**Records from a collection**
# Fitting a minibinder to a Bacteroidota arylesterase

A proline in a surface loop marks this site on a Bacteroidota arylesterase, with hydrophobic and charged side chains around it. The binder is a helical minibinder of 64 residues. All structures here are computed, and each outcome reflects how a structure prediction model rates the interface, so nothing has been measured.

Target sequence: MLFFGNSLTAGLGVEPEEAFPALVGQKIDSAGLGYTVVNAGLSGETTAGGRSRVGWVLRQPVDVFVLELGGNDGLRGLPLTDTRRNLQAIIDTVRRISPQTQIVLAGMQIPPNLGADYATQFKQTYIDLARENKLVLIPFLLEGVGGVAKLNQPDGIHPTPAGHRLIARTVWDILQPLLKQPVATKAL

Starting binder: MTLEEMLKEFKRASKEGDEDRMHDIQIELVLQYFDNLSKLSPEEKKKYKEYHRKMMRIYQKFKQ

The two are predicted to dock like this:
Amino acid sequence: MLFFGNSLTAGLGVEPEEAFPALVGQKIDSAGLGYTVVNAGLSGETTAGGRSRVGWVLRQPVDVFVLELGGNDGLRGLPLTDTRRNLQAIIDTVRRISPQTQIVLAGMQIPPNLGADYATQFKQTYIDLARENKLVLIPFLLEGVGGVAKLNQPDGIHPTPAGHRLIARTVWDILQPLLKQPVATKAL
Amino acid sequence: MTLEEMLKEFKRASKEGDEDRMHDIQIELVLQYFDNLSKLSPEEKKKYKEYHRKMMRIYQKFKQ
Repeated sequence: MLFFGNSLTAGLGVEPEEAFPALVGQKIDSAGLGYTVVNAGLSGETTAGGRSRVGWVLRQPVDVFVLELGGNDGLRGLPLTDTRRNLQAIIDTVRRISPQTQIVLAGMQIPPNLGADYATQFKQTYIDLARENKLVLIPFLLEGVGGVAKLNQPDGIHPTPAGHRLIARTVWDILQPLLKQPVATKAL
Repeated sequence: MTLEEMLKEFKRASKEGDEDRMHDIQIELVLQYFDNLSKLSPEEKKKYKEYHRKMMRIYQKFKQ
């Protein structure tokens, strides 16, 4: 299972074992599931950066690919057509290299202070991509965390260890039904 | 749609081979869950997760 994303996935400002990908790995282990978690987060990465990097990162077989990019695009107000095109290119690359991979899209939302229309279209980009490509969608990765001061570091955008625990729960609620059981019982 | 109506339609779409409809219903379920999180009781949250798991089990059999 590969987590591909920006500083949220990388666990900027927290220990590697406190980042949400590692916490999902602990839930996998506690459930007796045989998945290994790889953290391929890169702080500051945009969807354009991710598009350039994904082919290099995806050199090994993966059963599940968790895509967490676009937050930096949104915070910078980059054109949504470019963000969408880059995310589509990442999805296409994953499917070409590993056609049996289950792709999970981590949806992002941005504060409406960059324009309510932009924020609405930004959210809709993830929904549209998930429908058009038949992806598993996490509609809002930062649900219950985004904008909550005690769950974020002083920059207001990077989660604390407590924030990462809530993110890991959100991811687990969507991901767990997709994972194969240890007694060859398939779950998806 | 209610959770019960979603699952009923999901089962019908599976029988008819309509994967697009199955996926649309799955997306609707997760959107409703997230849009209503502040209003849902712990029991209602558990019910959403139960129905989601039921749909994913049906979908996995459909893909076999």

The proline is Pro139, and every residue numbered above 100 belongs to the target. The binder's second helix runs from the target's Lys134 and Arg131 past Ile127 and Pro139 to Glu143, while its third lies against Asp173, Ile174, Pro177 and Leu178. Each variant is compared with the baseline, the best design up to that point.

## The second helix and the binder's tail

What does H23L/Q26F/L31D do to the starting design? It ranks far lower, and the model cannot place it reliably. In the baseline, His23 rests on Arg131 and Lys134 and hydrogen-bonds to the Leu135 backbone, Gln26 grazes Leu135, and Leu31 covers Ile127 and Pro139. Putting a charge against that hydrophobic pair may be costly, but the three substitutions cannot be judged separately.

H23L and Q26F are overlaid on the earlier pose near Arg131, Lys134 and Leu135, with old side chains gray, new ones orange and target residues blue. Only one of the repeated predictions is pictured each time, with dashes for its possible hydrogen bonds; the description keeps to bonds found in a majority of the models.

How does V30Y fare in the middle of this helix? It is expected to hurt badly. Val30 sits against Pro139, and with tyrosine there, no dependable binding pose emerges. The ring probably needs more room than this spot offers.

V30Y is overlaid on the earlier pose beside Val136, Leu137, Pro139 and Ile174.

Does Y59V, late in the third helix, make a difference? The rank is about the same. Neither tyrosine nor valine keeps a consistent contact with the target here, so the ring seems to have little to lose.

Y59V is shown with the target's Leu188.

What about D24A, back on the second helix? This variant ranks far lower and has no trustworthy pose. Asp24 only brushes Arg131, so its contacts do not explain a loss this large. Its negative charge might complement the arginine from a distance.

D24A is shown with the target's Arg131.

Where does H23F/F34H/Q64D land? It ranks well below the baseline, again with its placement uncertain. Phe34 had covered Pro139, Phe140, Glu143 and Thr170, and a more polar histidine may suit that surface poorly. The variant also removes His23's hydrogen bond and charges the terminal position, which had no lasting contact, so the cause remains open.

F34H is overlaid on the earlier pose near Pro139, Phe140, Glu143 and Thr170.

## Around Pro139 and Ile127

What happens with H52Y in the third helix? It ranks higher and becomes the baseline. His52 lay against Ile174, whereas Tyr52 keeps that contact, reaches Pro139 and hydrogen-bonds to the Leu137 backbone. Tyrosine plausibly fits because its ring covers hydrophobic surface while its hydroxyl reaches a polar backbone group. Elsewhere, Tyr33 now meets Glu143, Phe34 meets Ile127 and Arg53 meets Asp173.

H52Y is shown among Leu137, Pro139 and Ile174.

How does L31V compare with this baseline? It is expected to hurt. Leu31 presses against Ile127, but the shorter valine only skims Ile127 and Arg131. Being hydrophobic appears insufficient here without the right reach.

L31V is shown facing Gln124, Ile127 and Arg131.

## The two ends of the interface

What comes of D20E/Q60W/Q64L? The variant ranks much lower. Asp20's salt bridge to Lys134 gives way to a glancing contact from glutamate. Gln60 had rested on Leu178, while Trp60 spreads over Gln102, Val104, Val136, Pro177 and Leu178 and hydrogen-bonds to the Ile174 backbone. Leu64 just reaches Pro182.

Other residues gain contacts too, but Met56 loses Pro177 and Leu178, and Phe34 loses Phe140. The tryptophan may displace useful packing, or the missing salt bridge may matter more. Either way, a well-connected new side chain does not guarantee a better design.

**WHAT YOU HAVE TO DO**
Copy out only the lines above from the one with "D24A is shown with the target's Arg131." to the one with "Where does H23F/F34H/Q64D", inclusive, exactly as they stand.

**RESULT FOR THIS EXERCISE**
D24A is shown with the target's Arg131.

Where does H23F/F34H/Q64D land? It ranks well below the baseline, again with its placement uncertain. Phe34 had covered Pro139, Phe140, Glu143 and Thr170, and a more polar histidine may suit that surface poorly. The variant also removes His23's hydrogen bond and charges the terminal position, which had no lasting contact, so the cause remains open.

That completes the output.